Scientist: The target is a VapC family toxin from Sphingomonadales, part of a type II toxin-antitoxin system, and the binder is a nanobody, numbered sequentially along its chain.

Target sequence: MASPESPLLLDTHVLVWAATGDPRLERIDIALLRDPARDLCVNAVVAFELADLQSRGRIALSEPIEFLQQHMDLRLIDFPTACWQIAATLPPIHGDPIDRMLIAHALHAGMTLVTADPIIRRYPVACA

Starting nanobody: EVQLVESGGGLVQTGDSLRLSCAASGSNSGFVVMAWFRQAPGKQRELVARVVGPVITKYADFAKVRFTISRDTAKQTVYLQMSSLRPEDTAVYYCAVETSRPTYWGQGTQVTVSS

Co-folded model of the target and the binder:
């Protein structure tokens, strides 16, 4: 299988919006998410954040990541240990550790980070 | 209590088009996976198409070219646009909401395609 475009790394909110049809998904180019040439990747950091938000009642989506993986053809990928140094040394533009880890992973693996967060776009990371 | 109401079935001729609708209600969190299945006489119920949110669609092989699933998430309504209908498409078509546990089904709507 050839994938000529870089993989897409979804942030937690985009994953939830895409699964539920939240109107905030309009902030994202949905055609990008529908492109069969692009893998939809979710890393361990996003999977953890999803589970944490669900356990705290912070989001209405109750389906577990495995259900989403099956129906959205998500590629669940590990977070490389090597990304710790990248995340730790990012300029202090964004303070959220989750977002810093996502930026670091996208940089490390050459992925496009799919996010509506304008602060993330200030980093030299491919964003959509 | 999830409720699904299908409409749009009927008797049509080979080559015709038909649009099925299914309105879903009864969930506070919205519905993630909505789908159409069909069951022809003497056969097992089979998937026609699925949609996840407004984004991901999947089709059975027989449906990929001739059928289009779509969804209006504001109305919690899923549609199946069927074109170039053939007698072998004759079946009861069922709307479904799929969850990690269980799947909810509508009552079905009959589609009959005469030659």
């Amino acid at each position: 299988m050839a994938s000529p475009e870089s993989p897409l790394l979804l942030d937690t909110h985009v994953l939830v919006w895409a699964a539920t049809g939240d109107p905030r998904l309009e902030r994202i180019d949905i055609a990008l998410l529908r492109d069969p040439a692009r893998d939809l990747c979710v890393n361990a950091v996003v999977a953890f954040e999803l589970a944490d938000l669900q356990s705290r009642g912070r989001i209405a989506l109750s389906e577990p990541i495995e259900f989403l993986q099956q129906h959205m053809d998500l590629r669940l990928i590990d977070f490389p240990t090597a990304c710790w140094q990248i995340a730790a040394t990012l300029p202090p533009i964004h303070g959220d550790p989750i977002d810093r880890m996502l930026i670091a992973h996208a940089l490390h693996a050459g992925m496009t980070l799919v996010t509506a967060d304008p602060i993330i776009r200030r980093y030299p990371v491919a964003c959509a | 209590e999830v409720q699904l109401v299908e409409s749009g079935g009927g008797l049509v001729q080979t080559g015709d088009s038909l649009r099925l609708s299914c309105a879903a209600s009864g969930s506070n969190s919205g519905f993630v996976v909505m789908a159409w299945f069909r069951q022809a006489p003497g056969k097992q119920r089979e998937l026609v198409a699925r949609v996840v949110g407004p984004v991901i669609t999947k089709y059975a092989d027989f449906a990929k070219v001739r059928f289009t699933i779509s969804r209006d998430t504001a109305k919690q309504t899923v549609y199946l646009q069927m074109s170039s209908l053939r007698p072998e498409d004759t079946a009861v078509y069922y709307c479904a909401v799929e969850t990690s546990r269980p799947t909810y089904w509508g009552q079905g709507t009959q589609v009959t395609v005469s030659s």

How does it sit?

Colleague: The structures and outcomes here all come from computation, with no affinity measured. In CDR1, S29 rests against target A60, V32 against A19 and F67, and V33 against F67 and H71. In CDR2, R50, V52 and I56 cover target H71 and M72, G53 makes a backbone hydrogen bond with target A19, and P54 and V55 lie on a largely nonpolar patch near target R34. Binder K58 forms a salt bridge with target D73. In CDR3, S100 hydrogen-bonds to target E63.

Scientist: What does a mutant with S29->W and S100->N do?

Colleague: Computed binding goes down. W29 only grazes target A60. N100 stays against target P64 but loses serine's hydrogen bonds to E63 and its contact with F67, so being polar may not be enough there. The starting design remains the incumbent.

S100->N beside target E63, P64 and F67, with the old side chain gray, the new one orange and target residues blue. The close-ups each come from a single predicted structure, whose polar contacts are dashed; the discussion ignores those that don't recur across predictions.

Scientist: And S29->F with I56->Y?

※

Across all of the records above, how many lines include the string "come"? Answer with one number only.

## Exercise output:
2